▶ **Task statement**
Using the entries below, give the count of lines that hold "arginine". Say nothing besides the number.

━━━━━━

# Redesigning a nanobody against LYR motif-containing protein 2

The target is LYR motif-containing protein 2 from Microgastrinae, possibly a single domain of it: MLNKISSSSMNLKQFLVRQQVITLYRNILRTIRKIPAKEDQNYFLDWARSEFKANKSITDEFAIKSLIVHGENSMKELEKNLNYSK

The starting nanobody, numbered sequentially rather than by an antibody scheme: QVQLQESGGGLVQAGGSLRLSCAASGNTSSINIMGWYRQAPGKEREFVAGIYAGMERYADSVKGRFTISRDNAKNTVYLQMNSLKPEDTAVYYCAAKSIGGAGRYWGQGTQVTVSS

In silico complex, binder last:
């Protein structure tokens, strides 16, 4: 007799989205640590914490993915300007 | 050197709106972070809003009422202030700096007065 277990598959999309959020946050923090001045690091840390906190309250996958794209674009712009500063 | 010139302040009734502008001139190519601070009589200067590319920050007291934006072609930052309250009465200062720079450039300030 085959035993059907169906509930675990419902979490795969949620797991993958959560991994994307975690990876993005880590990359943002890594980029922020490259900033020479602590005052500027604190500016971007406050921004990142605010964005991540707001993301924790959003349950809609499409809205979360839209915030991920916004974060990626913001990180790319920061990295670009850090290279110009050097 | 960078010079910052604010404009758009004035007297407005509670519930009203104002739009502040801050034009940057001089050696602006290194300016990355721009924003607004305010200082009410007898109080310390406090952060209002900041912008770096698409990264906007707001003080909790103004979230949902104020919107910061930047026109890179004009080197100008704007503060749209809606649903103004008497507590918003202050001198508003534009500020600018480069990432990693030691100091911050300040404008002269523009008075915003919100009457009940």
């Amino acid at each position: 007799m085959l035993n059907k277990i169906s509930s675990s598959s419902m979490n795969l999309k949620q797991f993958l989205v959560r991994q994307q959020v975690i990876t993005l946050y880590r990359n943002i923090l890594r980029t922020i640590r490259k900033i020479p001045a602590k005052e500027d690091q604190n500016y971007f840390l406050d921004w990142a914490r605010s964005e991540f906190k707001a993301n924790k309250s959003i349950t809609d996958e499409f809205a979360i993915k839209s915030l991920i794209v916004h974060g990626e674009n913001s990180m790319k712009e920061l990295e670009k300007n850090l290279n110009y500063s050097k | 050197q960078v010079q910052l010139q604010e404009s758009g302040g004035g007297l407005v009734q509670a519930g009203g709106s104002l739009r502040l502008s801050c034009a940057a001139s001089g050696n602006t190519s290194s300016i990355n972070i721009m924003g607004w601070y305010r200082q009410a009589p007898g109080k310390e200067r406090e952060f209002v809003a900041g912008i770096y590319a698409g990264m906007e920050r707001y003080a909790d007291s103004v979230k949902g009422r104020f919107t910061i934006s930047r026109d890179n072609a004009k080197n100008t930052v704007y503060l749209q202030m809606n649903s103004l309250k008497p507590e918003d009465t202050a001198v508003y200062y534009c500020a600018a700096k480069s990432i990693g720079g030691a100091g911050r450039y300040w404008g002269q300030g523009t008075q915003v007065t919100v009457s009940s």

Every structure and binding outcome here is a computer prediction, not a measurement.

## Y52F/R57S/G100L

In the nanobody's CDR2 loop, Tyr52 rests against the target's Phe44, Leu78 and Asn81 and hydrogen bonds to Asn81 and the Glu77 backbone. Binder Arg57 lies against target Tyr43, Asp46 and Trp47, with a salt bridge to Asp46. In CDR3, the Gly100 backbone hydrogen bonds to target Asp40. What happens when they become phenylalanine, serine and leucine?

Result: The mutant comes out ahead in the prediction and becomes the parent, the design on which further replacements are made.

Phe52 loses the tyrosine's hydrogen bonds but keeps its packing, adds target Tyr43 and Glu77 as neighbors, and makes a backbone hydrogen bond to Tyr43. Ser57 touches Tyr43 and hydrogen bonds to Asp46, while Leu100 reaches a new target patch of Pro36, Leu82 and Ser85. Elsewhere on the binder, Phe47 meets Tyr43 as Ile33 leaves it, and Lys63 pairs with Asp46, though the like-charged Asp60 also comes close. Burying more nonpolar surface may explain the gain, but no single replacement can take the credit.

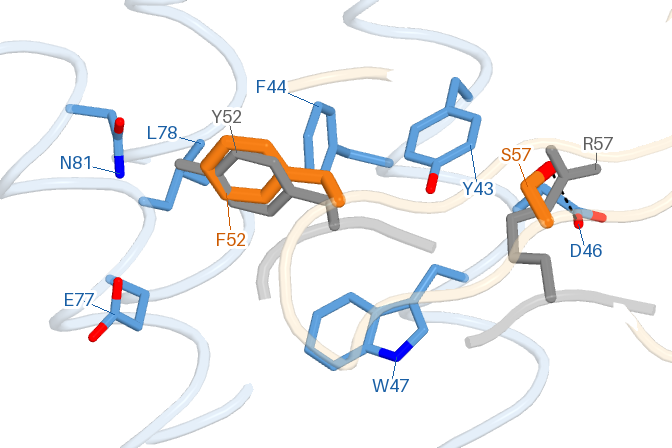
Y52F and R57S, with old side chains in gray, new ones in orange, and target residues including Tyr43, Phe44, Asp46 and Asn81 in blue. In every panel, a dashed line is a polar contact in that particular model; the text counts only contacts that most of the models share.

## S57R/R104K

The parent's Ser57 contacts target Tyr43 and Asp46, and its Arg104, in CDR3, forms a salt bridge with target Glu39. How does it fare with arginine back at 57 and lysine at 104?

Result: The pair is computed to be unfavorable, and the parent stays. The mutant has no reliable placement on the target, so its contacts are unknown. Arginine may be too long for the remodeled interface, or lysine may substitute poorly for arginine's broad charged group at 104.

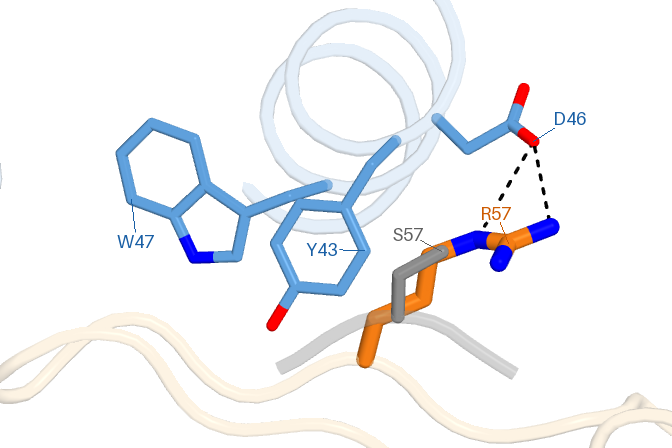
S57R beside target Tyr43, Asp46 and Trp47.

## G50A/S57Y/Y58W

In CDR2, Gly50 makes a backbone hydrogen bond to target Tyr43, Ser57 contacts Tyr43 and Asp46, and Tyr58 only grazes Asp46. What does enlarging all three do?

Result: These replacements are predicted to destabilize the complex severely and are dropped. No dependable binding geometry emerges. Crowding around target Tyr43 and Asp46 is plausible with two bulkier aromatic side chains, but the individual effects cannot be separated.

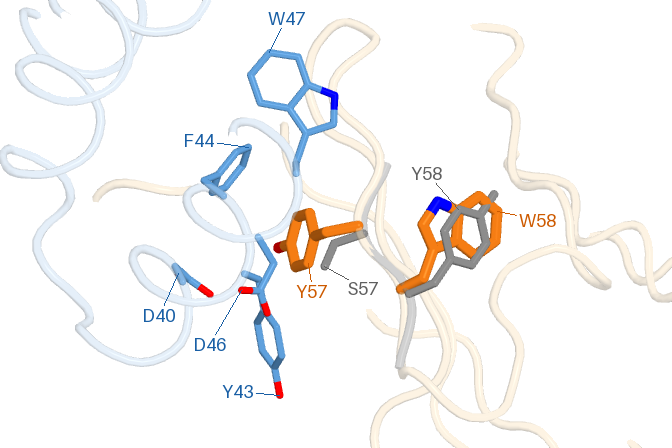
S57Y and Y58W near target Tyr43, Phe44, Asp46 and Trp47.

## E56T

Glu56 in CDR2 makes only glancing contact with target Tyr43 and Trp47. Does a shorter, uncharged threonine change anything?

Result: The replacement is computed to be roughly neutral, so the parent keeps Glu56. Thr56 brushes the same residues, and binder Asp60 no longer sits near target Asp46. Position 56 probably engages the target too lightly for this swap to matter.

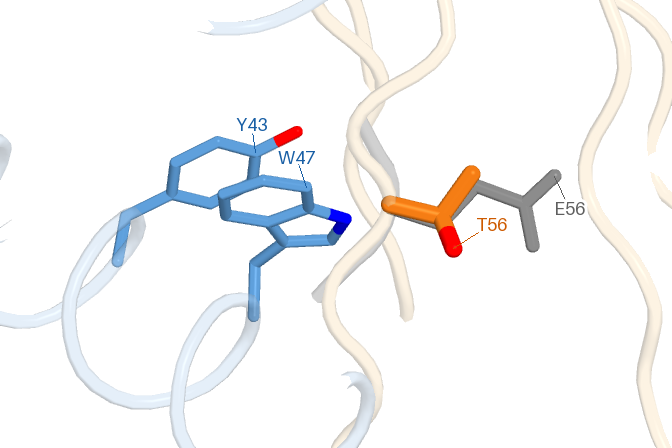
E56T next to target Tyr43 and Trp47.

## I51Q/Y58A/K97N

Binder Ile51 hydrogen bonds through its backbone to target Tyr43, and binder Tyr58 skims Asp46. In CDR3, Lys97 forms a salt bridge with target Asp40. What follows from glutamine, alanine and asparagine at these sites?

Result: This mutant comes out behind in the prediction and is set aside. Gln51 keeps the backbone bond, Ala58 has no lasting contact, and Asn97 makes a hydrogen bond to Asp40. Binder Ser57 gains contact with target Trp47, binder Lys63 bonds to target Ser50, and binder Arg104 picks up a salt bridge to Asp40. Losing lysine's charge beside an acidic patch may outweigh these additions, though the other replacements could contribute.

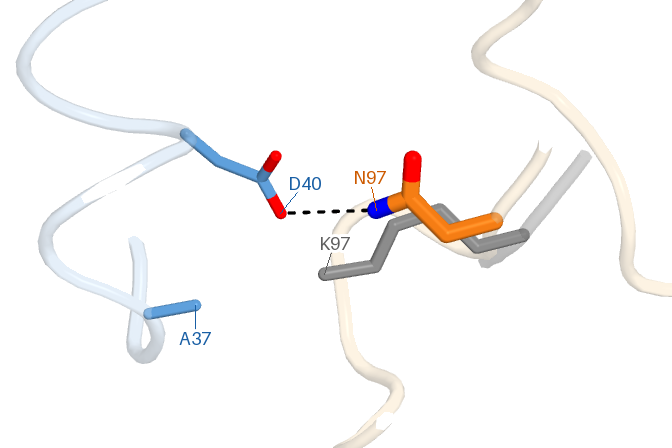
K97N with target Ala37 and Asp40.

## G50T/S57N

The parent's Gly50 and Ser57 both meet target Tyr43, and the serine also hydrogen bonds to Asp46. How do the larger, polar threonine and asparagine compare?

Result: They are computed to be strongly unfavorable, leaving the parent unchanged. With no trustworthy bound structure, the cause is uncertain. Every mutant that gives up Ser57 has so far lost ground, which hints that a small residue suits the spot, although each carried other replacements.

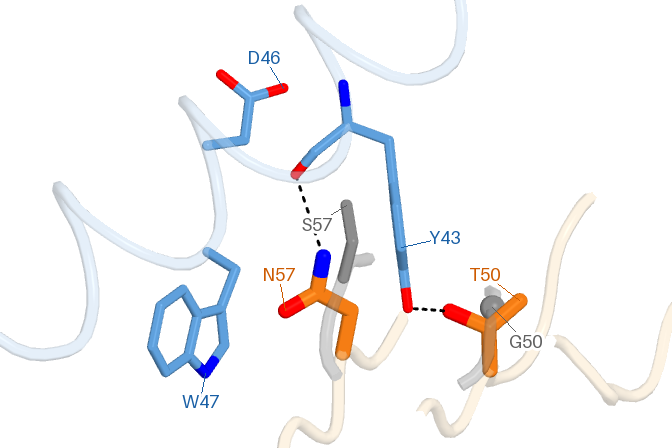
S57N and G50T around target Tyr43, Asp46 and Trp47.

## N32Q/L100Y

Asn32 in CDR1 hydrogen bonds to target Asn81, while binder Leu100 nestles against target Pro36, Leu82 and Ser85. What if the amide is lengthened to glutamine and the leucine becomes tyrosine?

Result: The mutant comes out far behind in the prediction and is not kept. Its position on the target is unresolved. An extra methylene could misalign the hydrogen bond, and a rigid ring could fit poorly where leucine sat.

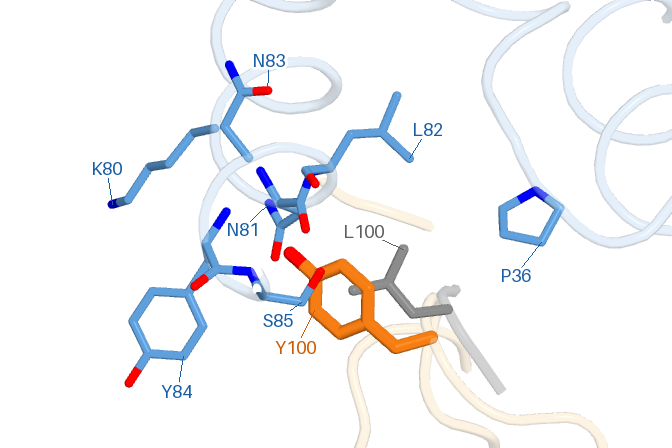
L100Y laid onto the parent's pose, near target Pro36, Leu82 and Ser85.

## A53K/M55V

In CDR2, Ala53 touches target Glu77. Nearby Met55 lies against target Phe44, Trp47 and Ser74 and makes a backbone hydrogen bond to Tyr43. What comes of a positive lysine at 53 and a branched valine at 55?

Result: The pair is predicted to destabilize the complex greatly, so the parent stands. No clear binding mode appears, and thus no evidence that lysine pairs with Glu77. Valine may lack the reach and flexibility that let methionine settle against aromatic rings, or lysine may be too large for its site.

━━━━━━

▶ **Response for this exercise**
2